Ow, that questionnaire also was a disaster, it took forever to put together and it although it did the trick was not sophisticated at all. We had to do a whole bunch of different things to make it work, we had a gazilion drafts before the final one and that one actually had a spelling mistake in it, we later found out.

But well, so we were getting samples, meaning, in bitter cold, to bike around the town trying to find people kind enough to fill in our stupid questionnaire, it was cold, cold, cold, boring and a little bit more cold, and it took 4! hours to finally get 30 people.. (from the 40) so we eventually decided that that just took to long, the next day (we were cold we had to go home and do it again the next day) we decided to well not bike all the way to some far away place but just take 2 in the streets that we needed to do that were bicyclable (yes that’s not a word but I don’t care, I’m ranting remember). We now had our 10 remaining people in less then an hour, very happy about that.

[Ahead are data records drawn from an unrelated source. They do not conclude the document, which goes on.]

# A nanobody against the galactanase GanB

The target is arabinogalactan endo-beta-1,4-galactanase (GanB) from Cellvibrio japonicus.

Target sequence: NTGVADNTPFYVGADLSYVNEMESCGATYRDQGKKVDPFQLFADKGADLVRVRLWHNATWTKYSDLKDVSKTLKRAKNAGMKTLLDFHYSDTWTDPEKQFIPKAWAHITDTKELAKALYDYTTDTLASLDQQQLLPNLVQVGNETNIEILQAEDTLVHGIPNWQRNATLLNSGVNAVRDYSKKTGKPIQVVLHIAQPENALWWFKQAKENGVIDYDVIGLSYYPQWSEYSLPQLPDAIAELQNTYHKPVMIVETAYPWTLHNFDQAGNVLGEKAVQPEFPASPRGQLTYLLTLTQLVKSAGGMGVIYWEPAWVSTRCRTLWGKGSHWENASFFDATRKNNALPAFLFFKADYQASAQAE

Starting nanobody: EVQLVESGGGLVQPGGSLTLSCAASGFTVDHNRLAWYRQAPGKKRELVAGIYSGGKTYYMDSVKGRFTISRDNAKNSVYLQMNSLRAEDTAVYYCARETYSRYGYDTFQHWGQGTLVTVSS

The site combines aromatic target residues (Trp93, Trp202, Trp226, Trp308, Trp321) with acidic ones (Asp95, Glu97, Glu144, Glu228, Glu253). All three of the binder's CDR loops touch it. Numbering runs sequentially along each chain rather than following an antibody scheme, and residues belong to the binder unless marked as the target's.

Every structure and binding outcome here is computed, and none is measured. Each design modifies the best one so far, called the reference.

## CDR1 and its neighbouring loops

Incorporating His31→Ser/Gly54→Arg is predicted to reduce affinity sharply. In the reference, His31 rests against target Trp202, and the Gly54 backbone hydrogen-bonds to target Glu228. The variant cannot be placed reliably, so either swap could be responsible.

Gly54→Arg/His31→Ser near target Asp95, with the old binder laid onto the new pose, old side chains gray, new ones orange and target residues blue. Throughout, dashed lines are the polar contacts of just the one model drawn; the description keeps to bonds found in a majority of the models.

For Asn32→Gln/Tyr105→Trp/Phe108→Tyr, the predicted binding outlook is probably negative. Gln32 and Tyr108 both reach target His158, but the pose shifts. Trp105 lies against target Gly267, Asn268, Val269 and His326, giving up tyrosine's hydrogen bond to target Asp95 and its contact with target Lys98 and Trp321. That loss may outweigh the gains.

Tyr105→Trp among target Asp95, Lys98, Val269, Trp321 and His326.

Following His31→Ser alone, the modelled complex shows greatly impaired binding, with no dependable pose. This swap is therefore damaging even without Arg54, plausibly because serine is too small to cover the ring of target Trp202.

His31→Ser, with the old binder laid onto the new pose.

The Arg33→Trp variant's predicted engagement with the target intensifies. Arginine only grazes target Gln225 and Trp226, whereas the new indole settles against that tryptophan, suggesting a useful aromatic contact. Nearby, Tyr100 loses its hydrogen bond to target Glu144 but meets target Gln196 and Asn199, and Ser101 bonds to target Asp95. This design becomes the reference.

So we had the samples, now we needed a Theory section, about a hundred drafts later we also needed a Method section, that’s my bit. It is not that bad to write a method section it just is not very nice to do, it’s just plain ol’ boring. It took some time though and by now I’m at the fourth draft or something, we have to hand in a draft of the final research project thing tomorrow. So that needed to be done as well.

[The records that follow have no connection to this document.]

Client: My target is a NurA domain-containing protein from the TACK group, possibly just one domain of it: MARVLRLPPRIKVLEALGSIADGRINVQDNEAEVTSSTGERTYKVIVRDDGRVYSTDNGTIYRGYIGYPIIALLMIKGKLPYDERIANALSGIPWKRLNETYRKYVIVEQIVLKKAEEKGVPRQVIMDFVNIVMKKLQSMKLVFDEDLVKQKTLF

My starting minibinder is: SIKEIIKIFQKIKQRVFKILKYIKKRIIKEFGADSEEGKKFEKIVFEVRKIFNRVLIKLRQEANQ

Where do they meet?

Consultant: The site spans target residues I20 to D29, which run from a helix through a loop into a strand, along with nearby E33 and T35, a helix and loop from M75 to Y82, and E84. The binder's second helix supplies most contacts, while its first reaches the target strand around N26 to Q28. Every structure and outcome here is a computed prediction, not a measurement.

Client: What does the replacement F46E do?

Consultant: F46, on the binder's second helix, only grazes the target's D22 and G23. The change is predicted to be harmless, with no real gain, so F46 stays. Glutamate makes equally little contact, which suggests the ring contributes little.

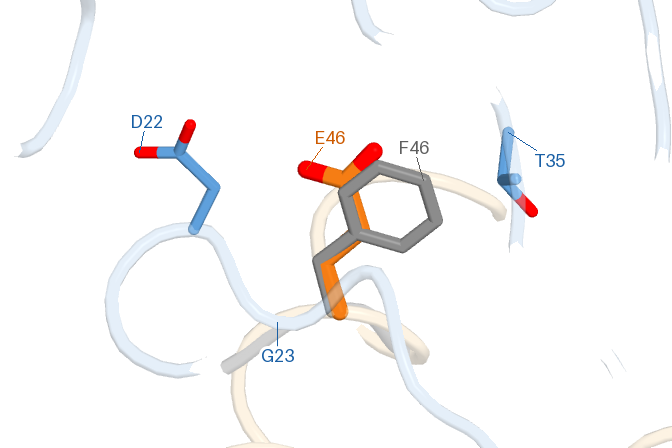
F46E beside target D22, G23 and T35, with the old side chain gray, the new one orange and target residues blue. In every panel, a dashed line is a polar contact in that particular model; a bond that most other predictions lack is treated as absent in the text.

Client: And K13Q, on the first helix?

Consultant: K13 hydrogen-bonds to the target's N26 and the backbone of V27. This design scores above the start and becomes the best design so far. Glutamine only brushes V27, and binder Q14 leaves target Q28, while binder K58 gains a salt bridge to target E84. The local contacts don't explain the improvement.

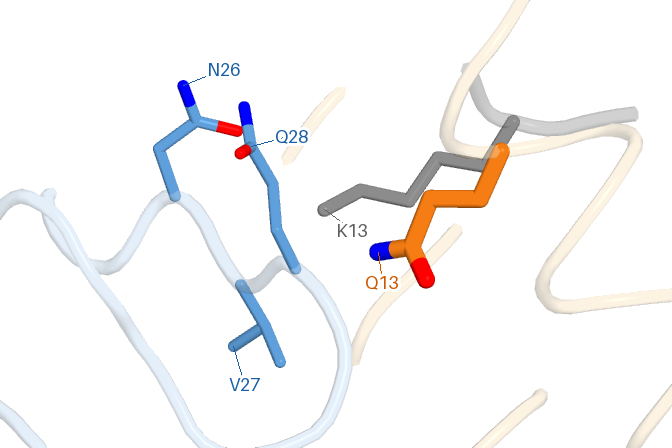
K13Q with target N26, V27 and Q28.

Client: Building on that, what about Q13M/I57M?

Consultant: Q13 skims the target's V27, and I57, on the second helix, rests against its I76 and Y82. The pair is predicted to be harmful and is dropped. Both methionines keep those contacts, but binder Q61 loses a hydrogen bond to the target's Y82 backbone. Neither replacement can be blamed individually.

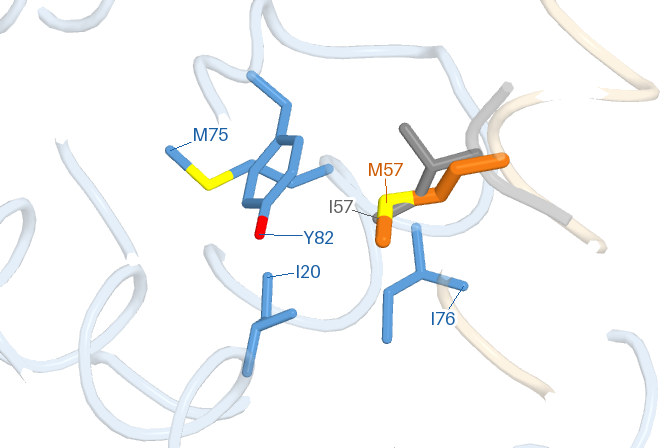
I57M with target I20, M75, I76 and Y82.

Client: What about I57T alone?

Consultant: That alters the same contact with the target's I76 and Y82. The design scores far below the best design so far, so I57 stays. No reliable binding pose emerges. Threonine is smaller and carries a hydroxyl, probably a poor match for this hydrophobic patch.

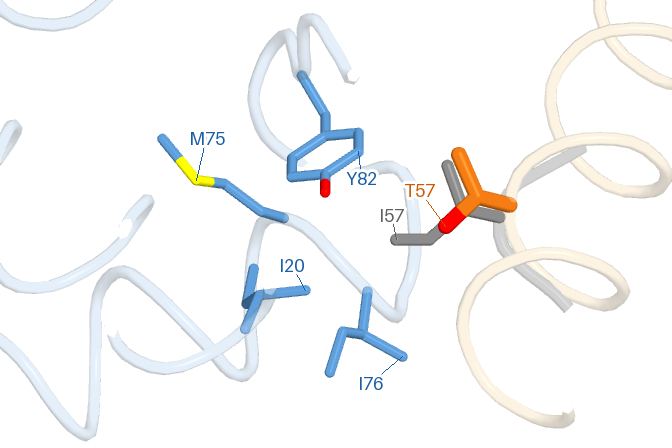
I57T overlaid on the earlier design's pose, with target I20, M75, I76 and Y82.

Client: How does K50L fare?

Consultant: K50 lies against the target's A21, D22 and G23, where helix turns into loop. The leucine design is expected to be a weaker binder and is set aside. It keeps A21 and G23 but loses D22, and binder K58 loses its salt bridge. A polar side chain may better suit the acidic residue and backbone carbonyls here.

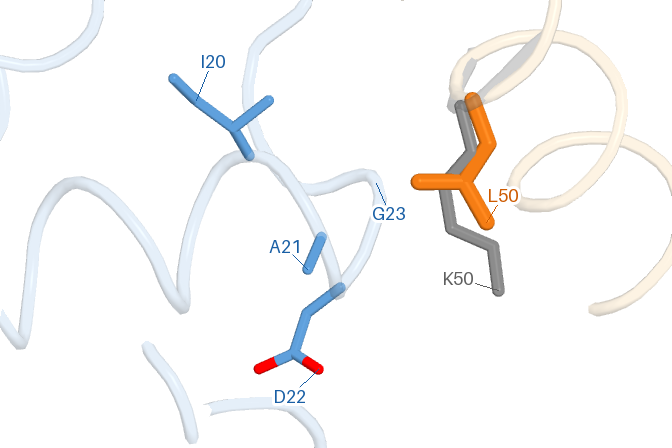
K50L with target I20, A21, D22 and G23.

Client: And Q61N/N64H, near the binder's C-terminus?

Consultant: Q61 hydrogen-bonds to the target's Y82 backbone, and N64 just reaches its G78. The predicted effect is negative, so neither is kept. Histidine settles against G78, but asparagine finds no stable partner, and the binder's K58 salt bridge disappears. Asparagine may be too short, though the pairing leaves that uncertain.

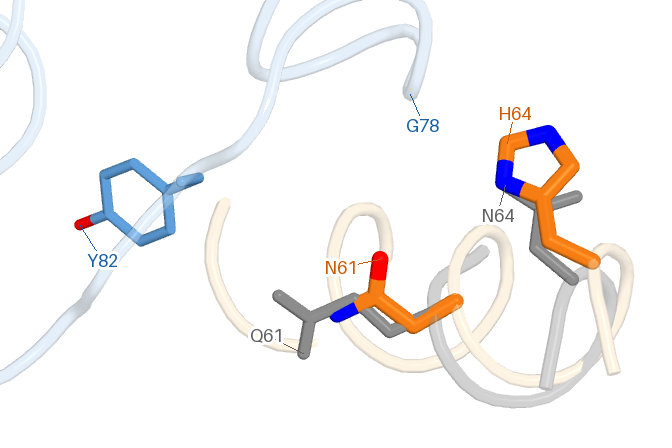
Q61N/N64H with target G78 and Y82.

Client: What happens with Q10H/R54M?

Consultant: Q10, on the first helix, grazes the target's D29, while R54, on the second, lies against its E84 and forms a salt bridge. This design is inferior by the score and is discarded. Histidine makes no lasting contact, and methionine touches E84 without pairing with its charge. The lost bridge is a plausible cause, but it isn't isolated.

But fore we could hand in a draft version, we needed to check the quality of the newspapers that came out of our samples. Which means that we had to check 3/4/5 newspapers on things like, does it have an astrology column and how many comic strip-pictures does it have in it, those were the easy one’s. Then we had to measure the newspaper, and measure all the photo’s and advertisements, (in square centimeters) to see whether or not it had a large amount of pictures or advertisements. That took forever, it took me like five hours to do 3. I mean, that’s too long, it was boring and we probably did it wrong anyways as the Metro, some suckey free train newspaper, ended up being ’slightly above average’ whilst it actually is quite a suckey newspaper.

So but that’s done for now, I only need to focus on getting myself a topic for my biology essay, rewriting my English essay, reading a few chapters for biology, writing some forum entries for English, reading a 100 page story for literature, make a 8-10 minute speech for English and hoping that my literature essay will turn out to be worth more than a C+

That was the rant, sorry just had to write some stuff about stats (stats can be written backwards and then it still spells stats, so now we call in palindroomvak (meaning palindrome subject), pd is short for that. I’m beginning to hate words like: correlation, data, sample, interviewer bias, questionnaire, spss (some programme that hates people), method, theory and stuff like that. But if everything goes ok, I can finish this subject in like 2 weeks or something and if I pass it, which will probably happen as I had quite high scores for my exams, I don’t have to do M&SI anymore. So let’s hope that’ll work.